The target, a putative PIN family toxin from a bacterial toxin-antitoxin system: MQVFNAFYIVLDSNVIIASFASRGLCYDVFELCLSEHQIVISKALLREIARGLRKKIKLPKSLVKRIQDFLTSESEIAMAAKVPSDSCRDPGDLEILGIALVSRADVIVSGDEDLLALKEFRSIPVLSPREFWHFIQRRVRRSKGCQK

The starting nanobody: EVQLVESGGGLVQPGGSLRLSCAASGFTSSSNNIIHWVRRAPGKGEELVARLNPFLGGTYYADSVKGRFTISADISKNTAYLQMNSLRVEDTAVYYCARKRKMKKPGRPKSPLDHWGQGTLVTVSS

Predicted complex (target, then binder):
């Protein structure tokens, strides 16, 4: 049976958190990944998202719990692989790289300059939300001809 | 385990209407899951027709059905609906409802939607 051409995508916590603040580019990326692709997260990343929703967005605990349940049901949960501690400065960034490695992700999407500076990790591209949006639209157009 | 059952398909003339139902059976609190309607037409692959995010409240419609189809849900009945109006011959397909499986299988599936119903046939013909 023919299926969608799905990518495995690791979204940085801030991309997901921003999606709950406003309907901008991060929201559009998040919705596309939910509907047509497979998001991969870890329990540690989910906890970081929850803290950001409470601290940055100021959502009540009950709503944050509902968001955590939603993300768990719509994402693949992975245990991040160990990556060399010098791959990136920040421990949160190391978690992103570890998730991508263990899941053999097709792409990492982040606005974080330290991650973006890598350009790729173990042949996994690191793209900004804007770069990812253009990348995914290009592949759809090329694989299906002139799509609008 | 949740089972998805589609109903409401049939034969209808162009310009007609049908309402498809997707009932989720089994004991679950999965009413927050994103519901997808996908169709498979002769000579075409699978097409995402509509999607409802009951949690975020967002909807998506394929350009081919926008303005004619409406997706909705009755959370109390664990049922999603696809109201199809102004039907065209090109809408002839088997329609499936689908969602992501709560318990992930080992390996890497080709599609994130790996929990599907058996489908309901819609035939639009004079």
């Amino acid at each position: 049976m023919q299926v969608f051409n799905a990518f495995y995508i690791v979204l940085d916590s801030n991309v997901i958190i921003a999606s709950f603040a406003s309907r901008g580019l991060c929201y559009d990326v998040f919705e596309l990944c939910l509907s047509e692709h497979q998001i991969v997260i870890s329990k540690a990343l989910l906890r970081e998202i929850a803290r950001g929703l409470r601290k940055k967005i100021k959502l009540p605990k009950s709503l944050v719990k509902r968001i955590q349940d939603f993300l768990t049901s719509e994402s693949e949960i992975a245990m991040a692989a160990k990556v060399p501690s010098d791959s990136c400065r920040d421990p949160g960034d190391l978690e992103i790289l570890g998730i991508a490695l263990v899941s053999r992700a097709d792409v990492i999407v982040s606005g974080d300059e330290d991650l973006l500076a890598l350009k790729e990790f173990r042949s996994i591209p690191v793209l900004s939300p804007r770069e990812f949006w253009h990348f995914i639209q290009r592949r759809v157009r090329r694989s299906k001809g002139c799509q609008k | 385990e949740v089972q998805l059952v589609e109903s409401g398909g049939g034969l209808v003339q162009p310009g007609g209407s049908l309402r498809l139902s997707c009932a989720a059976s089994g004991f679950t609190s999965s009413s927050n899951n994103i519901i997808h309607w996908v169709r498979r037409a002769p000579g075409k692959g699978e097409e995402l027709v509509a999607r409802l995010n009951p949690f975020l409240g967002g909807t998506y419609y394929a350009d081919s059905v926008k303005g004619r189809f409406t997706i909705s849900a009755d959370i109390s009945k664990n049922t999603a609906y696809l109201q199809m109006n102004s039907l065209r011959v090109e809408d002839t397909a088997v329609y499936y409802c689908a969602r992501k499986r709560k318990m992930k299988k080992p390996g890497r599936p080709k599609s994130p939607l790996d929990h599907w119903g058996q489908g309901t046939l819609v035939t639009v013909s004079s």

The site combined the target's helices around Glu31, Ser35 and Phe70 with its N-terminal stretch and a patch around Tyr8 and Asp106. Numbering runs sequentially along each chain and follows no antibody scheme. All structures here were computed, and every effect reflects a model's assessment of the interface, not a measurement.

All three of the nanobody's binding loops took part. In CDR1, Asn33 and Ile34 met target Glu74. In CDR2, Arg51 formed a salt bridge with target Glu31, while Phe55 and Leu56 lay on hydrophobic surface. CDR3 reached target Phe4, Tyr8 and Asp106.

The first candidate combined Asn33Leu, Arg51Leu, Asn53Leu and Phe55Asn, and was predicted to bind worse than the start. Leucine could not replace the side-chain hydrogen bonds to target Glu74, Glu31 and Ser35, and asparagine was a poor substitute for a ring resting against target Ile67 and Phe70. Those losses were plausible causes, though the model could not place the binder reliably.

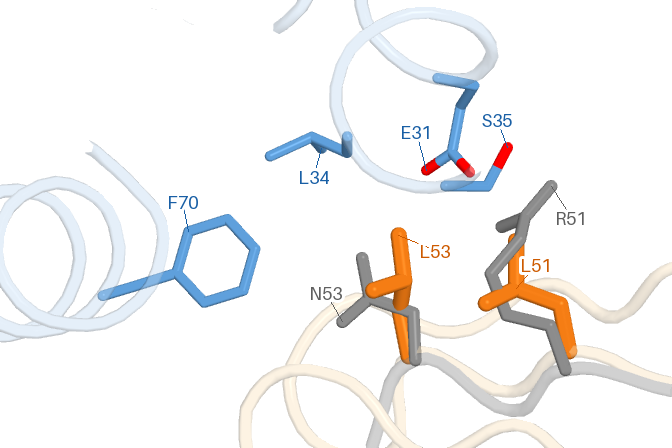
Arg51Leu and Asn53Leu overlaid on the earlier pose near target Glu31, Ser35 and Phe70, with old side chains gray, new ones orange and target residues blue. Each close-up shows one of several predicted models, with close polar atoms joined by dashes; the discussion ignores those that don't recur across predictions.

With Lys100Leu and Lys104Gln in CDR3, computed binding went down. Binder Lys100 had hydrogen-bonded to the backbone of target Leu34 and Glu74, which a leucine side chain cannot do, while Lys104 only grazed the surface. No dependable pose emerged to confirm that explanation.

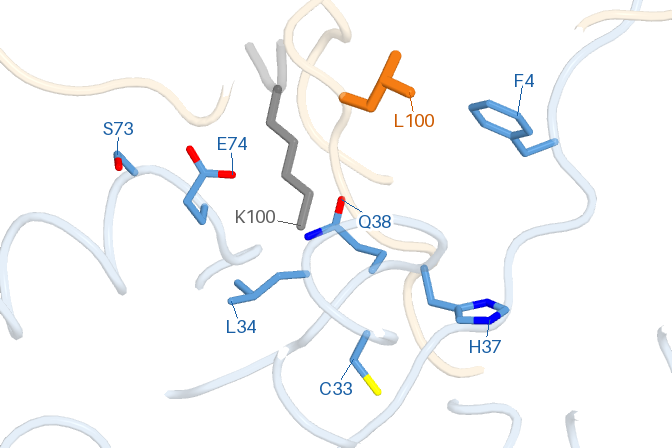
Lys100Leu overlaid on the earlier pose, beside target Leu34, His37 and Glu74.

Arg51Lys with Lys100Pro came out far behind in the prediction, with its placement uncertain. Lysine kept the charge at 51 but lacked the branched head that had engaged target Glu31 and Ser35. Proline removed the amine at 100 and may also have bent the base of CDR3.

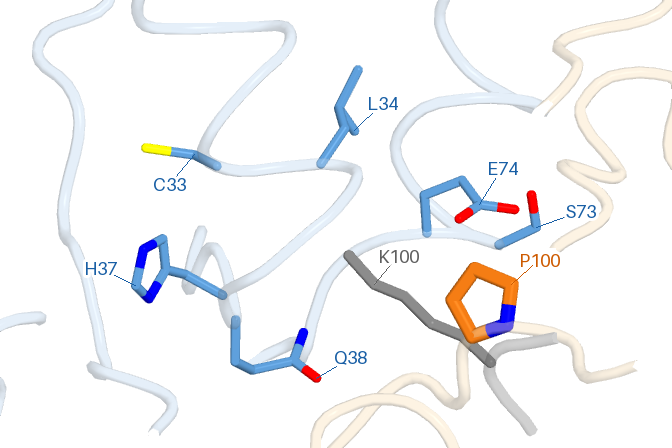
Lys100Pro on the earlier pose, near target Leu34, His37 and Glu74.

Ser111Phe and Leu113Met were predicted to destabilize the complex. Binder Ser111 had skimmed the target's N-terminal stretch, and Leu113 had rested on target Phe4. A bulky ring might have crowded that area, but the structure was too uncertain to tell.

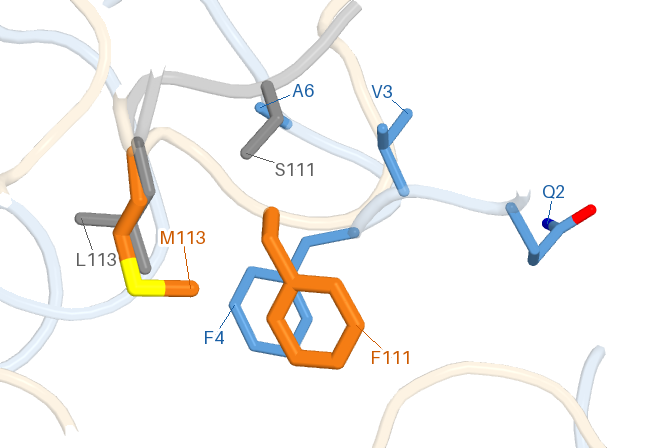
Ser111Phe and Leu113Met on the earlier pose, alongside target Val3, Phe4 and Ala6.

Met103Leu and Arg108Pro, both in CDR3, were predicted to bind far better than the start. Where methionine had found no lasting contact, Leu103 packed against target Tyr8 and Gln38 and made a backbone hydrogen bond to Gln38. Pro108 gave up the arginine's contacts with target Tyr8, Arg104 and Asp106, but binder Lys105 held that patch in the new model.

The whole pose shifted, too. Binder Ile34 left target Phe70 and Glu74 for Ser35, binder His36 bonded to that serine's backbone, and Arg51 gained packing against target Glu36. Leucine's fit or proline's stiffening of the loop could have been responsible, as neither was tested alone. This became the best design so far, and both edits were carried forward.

> Prompt
Look above for the line with "Arg51Leu and Asn53Leu", then give again exactly every line from there through the line with "Lys100Pro on the", skipping the pictures.

> Task output
Arg51Leu and Asn53Leu overlaid on the earlier pose near target Glu31, Ser35 and Phe70, with old side chains gray, new ones orange and target residues blue. Each close-up shows one of several predicted models, with close polar atoms joined by dashes; the discussion ignores those that don't recur across predictions.

With Lys100Leu and Lys104Gln in CDR3, computed binding went down. Binder Lys100 had hydrogen-bonded to the backbone of target Leu34 and Glu74, which a leucine side chain cannot do, while Lys104 only grazed the surface. No dependable pose emerged to confirm that explanation.

Lys100Leu overlaid on the earlier pose, beside target Leu34, His37 and Glu74.

Arg51Lys with Lys100Pro came out far behind in the prediction, with its placement uncertain. Lysine kept the charge at 51 but lacked the branched head that had engaged target Glu31 and Ser35. Proline removed the amine at 100 and may also have bent the base of CDR3.

Lys100Pro on the earlier pose, near target Leu34, His37 and Glu74.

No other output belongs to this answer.